Ob mir Bacalar gefalle, wollte er wissen. Er habe schon immer dort gelebt, erzählt er. Es sei ein kleiner, ruhiger Ort, nicht so wie Cancún. Hier könne man gut Urlaub machen. Viele Leute würden in Hotels oder Restaurants arbeiten, erklärt er und fügt hinzu: „Für mich hat hier aber niemand einen Job.“ Miguel ist seit seiner Geburt an beiden Beinen gelähmt. Arbeit gibt es in Bacalar vor allem im Tourismus oder in der Landwirtschaft. Wer jung und gesund ist, kann dort seinen Lebensunterhalt verdienen, und zwar oft mit körperlich sehr anstrengenden Tätigkeiten. „Hier gibt es keine Unternehmen, die jemanden einstellen“, erklärt er und ergänzt: „Ich bin aber mein eigener Chef.“
Miguel stellt Schmuck her.
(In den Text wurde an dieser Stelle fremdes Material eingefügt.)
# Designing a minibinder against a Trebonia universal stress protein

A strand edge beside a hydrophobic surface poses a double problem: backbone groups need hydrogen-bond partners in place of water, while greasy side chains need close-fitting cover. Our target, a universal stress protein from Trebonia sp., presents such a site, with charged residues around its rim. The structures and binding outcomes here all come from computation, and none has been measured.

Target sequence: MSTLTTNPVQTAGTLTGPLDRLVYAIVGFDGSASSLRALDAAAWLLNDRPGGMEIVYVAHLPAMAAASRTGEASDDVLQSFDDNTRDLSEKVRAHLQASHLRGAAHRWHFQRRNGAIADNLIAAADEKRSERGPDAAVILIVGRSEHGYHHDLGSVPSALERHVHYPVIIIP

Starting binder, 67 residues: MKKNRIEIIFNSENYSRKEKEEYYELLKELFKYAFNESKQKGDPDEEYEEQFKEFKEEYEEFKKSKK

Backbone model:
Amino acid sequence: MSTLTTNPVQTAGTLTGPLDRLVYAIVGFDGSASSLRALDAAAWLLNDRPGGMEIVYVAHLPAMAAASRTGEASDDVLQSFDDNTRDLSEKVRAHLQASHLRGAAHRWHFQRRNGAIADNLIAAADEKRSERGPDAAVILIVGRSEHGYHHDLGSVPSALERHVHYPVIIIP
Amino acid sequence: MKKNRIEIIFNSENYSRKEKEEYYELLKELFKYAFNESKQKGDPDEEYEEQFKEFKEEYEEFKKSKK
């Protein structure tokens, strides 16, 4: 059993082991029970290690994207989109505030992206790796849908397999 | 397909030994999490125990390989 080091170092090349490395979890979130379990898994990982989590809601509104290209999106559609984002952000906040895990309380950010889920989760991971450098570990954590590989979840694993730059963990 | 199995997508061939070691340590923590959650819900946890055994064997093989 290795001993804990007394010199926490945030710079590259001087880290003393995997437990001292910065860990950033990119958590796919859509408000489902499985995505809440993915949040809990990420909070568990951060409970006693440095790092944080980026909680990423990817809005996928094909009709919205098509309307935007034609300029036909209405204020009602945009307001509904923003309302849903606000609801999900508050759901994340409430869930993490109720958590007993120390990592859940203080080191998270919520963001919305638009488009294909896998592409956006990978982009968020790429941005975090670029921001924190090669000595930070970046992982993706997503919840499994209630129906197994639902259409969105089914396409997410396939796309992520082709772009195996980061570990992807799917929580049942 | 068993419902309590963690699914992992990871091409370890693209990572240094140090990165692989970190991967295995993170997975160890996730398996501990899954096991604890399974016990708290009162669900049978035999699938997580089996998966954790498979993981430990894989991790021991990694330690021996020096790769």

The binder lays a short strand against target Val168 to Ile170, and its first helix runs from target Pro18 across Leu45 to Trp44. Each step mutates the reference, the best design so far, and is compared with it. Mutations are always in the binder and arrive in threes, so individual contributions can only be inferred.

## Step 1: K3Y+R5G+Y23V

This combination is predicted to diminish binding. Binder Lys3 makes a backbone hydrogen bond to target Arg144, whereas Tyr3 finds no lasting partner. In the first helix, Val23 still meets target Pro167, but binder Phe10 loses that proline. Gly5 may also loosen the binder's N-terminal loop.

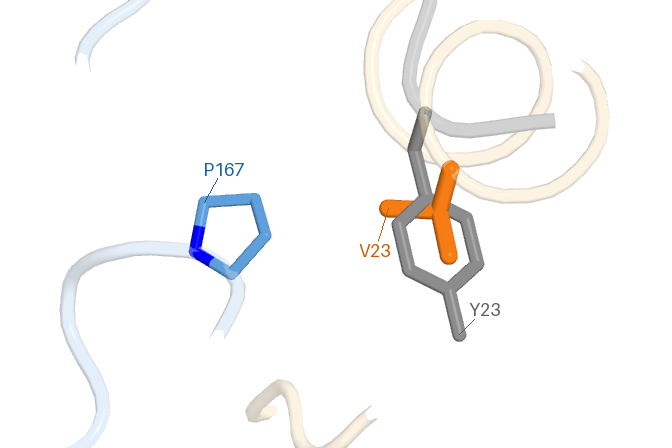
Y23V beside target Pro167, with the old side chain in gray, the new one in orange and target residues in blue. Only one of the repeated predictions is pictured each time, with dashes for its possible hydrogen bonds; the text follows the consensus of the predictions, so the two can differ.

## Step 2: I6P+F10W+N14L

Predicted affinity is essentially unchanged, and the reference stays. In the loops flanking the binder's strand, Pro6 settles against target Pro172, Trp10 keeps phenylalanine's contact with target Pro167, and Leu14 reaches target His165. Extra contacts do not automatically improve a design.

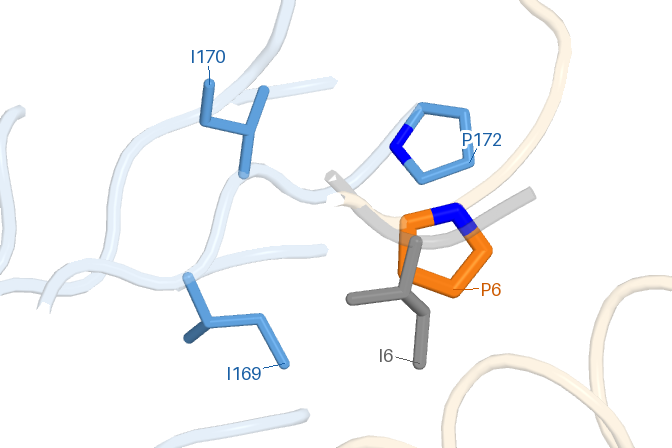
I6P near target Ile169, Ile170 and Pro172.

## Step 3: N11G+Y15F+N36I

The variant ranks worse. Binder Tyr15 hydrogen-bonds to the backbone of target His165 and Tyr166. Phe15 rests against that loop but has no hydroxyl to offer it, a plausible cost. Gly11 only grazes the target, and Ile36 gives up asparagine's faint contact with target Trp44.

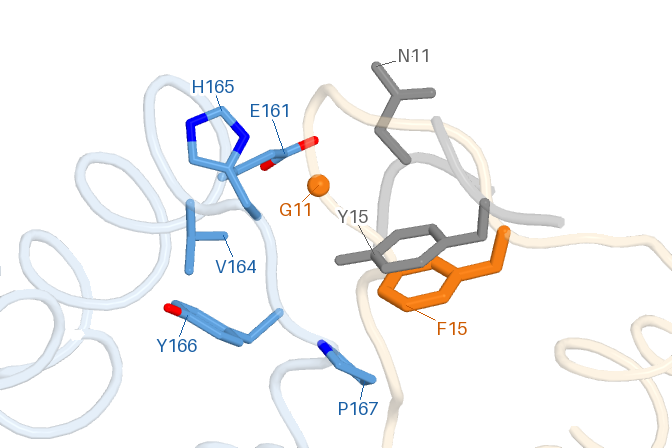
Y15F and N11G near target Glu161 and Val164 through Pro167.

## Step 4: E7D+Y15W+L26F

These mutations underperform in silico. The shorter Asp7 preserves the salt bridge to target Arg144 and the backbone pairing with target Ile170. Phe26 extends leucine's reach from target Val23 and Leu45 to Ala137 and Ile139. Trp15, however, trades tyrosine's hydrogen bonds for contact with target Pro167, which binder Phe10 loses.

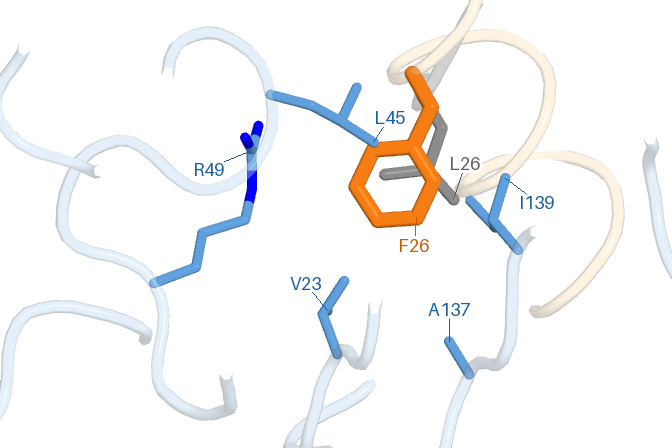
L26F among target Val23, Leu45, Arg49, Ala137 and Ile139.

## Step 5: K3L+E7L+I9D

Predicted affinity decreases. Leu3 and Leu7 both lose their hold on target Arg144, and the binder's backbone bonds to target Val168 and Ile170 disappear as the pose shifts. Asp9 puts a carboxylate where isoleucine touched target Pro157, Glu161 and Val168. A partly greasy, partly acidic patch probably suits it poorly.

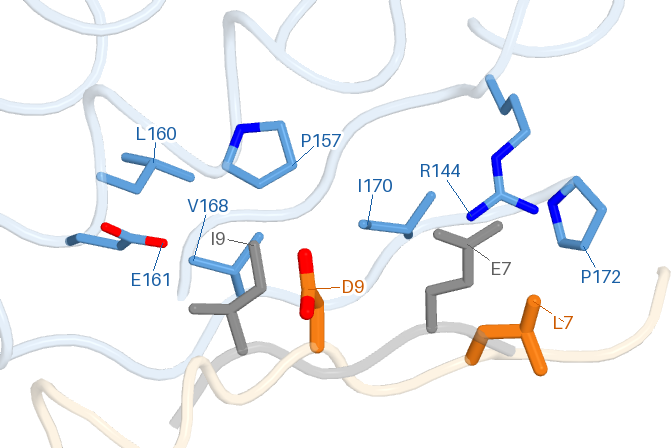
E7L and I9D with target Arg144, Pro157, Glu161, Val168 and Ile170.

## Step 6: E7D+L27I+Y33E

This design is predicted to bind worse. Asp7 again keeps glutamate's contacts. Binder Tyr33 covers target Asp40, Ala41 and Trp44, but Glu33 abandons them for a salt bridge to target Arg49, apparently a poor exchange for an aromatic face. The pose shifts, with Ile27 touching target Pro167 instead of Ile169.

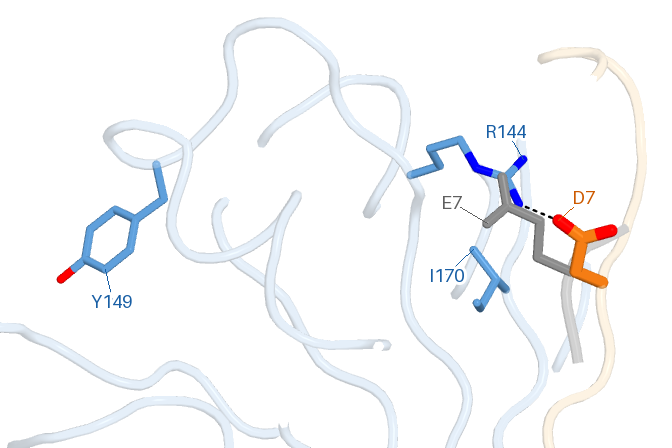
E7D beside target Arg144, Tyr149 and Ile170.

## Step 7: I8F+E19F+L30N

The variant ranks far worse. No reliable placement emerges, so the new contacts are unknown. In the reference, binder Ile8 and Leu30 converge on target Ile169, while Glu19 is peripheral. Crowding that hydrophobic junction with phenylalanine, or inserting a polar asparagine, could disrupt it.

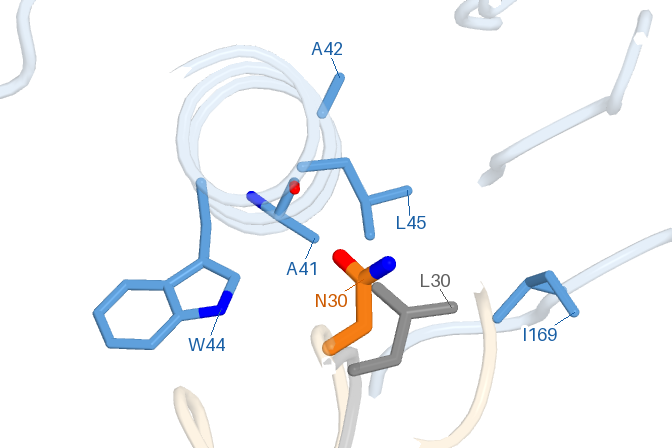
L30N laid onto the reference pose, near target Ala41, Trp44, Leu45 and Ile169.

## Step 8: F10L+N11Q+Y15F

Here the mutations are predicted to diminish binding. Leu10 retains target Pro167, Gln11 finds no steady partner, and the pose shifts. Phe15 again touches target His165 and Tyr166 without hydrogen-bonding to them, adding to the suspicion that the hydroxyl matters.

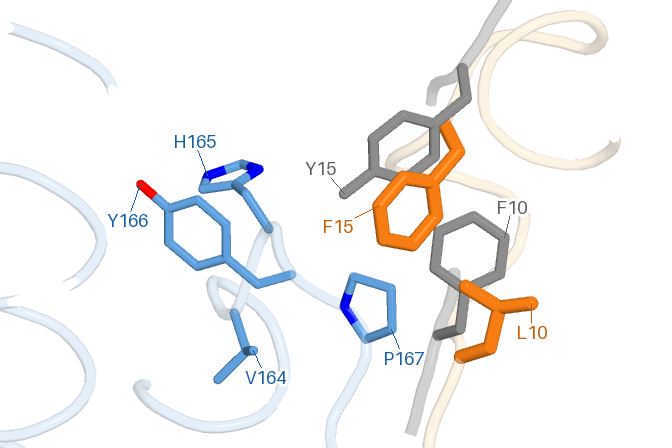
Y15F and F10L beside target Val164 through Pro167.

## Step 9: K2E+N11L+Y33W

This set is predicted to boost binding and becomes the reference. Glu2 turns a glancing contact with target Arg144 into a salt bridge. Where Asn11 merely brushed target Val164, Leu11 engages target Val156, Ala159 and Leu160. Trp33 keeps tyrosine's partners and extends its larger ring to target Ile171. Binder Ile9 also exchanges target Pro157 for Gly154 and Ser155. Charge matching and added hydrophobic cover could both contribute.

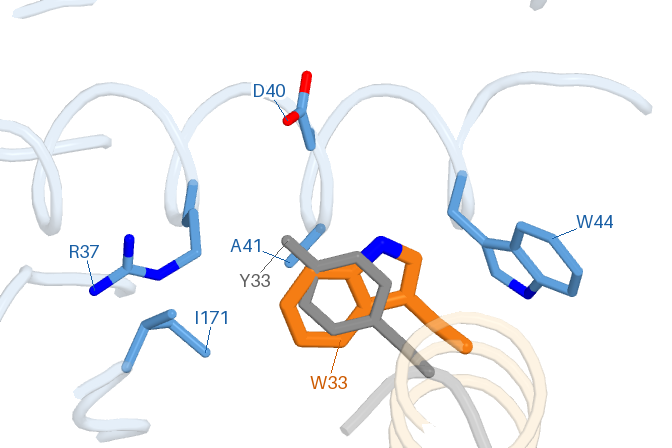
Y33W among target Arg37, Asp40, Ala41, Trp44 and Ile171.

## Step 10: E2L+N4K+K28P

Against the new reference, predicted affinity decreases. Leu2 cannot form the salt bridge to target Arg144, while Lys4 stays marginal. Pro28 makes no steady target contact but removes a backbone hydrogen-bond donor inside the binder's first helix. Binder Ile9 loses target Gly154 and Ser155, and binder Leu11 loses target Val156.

Aus Muscheln, Holz und Steinen, Ohrringe und Anhänger, sehr fein gearbeitet. In einem Geschäft in Bacalar darf er seine Ware auslegen. Seine Schmuckstücke kosten 100 bis 150 Pesos, beim derzeitigen Wechselkurs sind das rund 5 bis 8 Euro. Wie das Geschäft läuft, möchte ich wissen. Natürlich würde er gerne mehr verdienen, sagt er, aber er komme über die Runden. Seine Kunden seien vor allem Touristen. Er lacht und fügt hinzu: Es ist wichtig, sich selbst Arbeit zu suchen, wenn man keine hat.
Der touristische Aufschwung, den Quintana Roo seit rund 40 Jahren erlebt, hat sich gerade für die Landbevölkerung oft als zwiespältig erwiesen: Zwar entstanden neue Arbeitsplätze, doch sind diese meist schlecht bezahlt. Die Dörfer verwaisen, weil es alle in die Touristenzentren zieht, und der Zusammenhalt verschlechtert sich. Miguels Beispiel zeigt aber, wie sich solche wirtschaftlichen Entwicklungen positiv auf das Leben Einzelner auswirken können. Ohne den Tourismus würde seine kleine Schmuckwerkstatt sicher nicht überleben. So schafft Miguel es aber, mit der Arbeit seiner Hände sein Auskommen zu sichern.